Shaka fled into the wider world, which was divided between two Nguni kingdoms – Mthethwa led by King Dingiswayo and the Ndwandwe under King Zwide – who were already locked in a deadly rivalry that would explode into a broader conflict, the Mfecane – the Crushing. Aged twenty-two, Shaka joined King Dingiswayo of the Mthethwa, who, declaring ‘there should be one great king to exercise control over the little ones’, recognized the potential in the bastard prince and promoted him to commander; Shaka soon became known as Dingiswayo’s Hero. Together they plotted for Shaka to seize the Zulu chiefdom. In 1816, when his father visited, Shaka arranged the bewitchment, a powerful tool in Nguni society, that led to Senzangakona’s death. The king was succeeded by a younger son, Sigujana. Dingiswayo lent Shaka a regiment so that he was able to put Sigujana to death. His aunt Mnkabayi, acting as his regent, arranged his invitation to become nkosi of the small Zulu realm. Shaka danced the ukugiya, washed in the royal enclosure and then emerged to be hailed nkosi. But in 1818 Zwide attacked and killed Dingiswaya, telling Shaka, ‘Now I’ve removed your head, why don’t you just bring the whole body before me, or I’ll chuck the body into the River Thukela.’

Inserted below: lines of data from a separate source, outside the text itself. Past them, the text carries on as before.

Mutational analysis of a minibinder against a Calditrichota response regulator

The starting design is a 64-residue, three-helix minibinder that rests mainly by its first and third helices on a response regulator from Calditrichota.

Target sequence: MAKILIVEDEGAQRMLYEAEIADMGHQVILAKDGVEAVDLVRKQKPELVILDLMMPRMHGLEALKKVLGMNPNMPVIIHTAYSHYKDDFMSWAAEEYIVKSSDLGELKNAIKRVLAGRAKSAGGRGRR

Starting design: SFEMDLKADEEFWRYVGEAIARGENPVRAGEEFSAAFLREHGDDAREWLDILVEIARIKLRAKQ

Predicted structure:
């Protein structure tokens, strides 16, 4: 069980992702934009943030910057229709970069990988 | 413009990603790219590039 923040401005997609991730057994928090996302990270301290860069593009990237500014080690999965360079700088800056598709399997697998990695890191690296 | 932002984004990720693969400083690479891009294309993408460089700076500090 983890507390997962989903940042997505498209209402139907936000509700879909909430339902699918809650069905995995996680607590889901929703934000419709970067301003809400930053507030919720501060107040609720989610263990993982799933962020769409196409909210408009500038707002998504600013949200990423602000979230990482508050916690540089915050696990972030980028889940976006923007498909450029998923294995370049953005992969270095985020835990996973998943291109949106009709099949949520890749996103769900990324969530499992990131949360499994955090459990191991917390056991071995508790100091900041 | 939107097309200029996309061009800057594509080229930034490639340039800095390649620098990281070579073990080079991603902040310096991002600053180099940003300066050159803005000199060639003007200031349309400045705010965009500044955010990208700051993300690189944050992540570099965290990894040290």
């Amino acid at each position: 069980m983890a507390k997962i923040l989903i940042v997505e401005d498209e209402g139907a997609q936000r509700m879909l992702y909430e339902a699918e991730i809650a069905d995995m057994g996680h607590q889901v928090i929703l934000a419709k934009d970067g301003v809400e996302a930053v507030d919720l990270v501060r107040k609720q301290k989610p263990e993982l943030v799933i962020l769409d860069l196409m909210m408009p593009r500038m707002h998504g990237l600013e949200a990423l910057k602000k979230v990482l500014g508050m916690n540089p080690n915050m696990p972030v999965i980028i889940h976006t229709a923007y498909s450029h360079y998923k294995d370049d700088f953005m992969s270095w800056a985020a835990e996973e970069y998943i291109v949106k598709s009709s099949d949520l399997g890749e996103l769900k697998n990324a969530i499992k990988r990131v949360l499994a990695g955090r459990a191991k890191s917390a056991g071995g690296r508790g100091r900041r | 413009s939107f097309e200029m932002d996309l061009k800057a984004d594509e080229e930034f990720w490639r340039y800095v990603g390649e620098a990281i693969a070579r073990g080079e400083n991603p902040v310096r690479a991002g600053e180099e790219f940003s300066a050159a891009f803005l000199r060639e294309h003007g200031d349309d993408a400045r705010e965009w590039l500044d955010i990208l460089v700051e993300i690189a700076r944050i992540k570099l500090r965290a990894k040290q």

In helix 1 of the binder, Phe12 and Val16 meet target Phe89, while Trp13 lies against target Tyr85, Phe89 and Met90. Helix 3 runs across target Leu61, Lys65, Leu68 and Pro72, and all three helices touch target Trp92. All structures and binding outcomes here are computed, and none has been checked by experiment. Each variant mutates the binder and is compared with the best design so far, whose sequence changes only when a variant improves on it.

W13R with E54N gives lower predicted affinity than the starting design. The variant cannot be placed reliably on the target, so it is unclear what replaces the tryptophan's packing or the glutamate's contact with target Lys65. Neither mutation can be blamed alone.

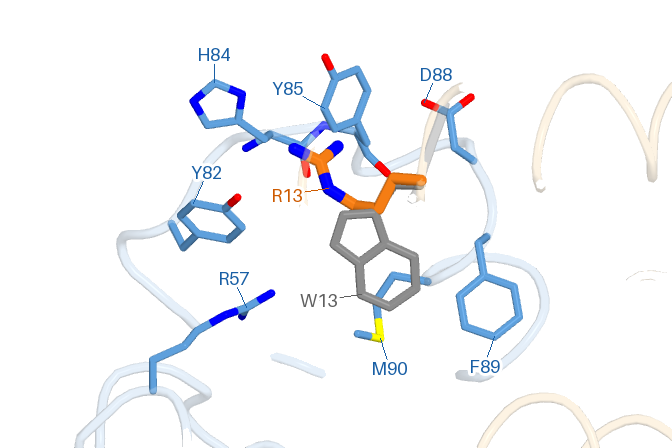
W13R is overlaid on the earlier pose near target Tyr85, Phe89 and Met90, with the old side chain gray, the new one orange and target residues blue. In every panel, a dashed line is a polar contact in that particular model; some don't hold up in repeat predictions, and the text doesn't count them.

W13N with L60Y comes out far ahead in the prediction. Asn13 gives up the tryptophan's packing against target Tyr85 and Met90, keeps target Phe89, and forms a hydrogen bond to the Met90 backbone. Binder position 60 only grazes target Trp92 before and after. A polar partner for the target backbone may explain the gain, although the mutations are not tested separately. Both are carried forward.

‘The body had two heads like the great river snake Nkanyamba,’ replied Shaka. ‘You’re just too stupid to see the other one.’

Shaka expanded his own kingdom, training a new army using the methods he had developed with his patron: swift manoeuvring by intensively drilled regiments behind walls of shields, commanded by himself, to act like the horns of cattle in battles of envelopment. They used both the traditional long spear and the mace, but also a new short stabbing spear. They had no horses, which died after being bitten by the tsetse fly, and no rifles, which they disdained. Shaka demanded celibacy from his active troops, who were trained to fight barefoot, hardened by dancing on devil-thorns. Any disobedience was punished with death. Creating a hierarchical nation with his family at the top, and conquered nations further down, he fostered an esprit de corps in the Zulus, parading his amabutho – regiments – who danced in animal skins singing ‘You’re a wild animal! A leopard! A lion!’, believing they were the People of the Sky empowered by the gods and the spirits of ancestors. Witches could take control of a person by procuring snippets of the body, fingernails or hair or urine – so these had to be carefully disposed of. After battle, warriors risked contamination from their enemies, whose bodies were therefore disembowelled to cleanse the killer. No prisoners were taken. ‘Let no one remain alive,’ said Shaka, ‘not even a dog or a child on its mother’s back.’

In 1819, Shaka defeated King Zwide, who escaped to Mozambique.* The Zulu killed Zwide’s mother by sealing her in a hut with ravening hyenas.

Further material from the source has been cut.